Lenny ifadelerinin bulunduğu yerlerde smut başlayıp bitecektir, okumak istemeyenlere bilgi~
Pişmanlık... Özellikle geri dönüşü olmayan anlarda karşımıza çıktığında zordur bizim için. Mesela ölümün kıyısında. En çok da oradayken, o noktadayken, o zamandayken fark ederiz yaptıklarımızı ve yapamadıklarımızı. Daha özel ve daha anlamlı gelirler devam edemeyeceğimizi gördüğümüzde. O an keşkelerle dolu olur kafamız. Keşke söyleseydim ya da sussaydım, affetseydim ya da hayatımdan çıkarsaydım, dinleseydim ya da hiç duymasaydım, cesaret etseydim ya da aptallık yapmasaydım. Bir yığın gibi birikir bu cümleler. Ancak çok geç olmuştur. Artık ne özür dileyebilirsin ne de geçmişe dönüp düzeltebilirsin yaşanmışlıkları.
Periler bu duyguyu görmezden gelerek devam ediyorlardı yollarına, bir gün tadacaklarını bildikleri gerçeğini bir kenara iterek. Korkuyorlardı; kimi sonsuza dek kaybetmekten, kimi bağışlanmamaktan, kimi yüzleşmekten, kimi ise anlaşılmamaktan. Bu yüzden susuyordu herkes. Açılmanın onlara yarardan fazla zarara uğratacağını düşünüyorlardı. Zaten berbat olan durumlarının daha da kötüleşmesini istemediklerinden bir hamle yapmıyorlardı ama bilmiyorlardı sessiz kalmanın herkesi, her şeyi daha da kötüleştirdiğini, eğer yaşananlar onlardan bağımsız ortaya çıkarsa dibi görünmeyen bir çukura sürüklenebileceklerini.
"Shōto, tanrım, iyi misiniz?" diye bağırdı İzuku. Mağaranın başka bir çıkışına varmışlar ve hemen dibinde, eşyalarını yerleştirmiş ekibi görmüşlerdi. Melez prens, endişeli sesi duyar duymaz, düşen göz kapakları açıldı ve geldiği yöne doğru baktı heyecanla. Çilli ve yanında gözlerinden ateş çıkan yakutlunun ona doğru yavaş yavaş adımladığını gördü. İçten içe yeşilliyi kucaklamak istese de Katsuki'nin varlığında yapmamayı tercih etti bunu.
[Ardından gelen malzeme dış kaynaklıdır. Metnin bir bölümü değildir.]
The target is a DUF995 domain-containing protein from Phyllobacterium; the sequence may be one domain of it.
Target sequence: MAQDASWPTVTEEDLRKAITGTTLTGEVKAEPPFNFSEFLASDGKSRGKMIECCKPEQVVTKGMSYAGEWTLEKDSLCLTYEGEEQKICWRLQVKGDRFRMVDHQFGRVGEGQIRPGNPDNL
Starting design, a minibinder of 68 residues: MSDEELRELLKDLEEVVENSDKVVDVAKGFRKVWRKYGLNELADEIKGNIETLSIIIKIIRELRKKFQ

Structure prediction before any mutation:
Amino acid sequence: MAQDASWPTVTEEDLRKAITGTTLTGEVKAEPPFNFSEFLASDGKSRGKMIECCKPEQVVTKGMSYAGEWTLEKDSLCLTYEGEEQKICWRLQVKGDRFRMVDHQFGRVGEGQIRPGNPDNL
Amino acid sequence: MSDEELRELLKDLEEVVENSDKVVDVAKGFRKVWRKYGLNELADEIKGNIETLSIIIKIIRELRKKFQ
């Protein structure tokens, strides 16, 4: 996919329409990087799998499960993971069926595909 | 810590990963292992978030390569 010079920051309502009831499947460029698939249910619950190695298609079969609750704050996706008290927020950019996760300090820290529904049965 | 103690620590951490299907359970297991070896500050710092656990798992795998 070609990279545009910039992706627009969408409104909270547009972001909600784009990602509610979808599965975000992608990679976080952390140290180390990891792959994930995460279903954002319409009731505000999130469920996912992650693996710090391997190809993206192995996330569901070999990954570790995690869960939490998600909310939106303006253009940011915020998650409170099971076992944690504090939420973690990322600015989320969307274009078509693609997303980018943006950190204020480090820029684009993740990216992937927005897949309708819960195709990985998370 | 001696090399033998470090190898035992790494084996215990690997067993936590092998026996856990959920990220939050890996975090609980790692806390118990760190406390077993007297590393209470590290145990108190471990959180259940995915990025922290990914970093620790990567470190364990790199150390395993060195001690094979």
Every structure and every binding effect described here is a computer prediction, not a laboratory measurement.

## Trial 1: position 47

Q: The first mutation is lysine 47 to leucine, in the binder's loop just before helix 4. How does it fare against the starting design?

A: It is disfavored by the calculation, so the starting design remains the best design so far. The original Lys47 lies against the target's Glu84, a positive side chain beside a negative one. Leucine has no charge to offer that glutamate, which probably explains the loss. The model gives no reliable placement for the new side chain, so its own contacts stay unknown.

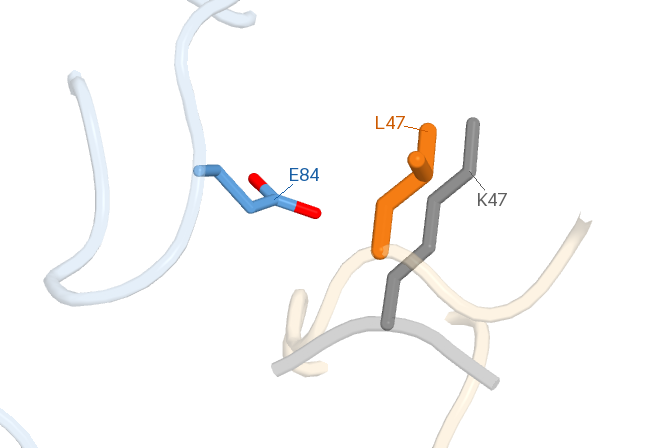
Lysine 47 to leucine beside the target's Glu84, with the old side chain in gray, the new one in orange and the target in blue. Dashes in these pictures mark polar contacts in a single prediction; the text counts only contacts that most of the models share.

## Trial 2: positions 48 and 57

Çünkü fazlasıyla tehditkar bakıyordu kızıl küreler, görmüştü heyecanını. İzuku yanına ulaşınca kısıkça gülümseyerek "İyiyiz, sizi çok merak ettik." dedi.
Denki ve Eijirō'yu beklerken İzuku mağarada olanları anlatmıştı kıpır kıpır. Çocukluk halleriyle geçirdikleri vakti, şaşkınlığı ve diğer hissettiklerini büyük bir istekle anlatırken yakutlu sırtını duvara yaslamış uzaktan izliyordu onu. Eskiden, İzuku tehlikeli görevleri atlatıp eve geldiğinde önce dinlenir sonra büyük heyecanla olanı biteni anlatırdı. Yakutlu çoğu zaman dediklerine odaklanamaz, onun parıldayan titrek yeşim kürelerini, nefes almadan konuştuğu için kızaran yüzünü ve olayları betimlemek için yaptığı abartılı mimiklerini izlerdi. Bazen onu daha dikkatli dinleyecekmiş gibi kucağına çeker ve üzerinde aşırı hareketlenmesi yüzünden durum çillinin amacı dışında sonlanırdı.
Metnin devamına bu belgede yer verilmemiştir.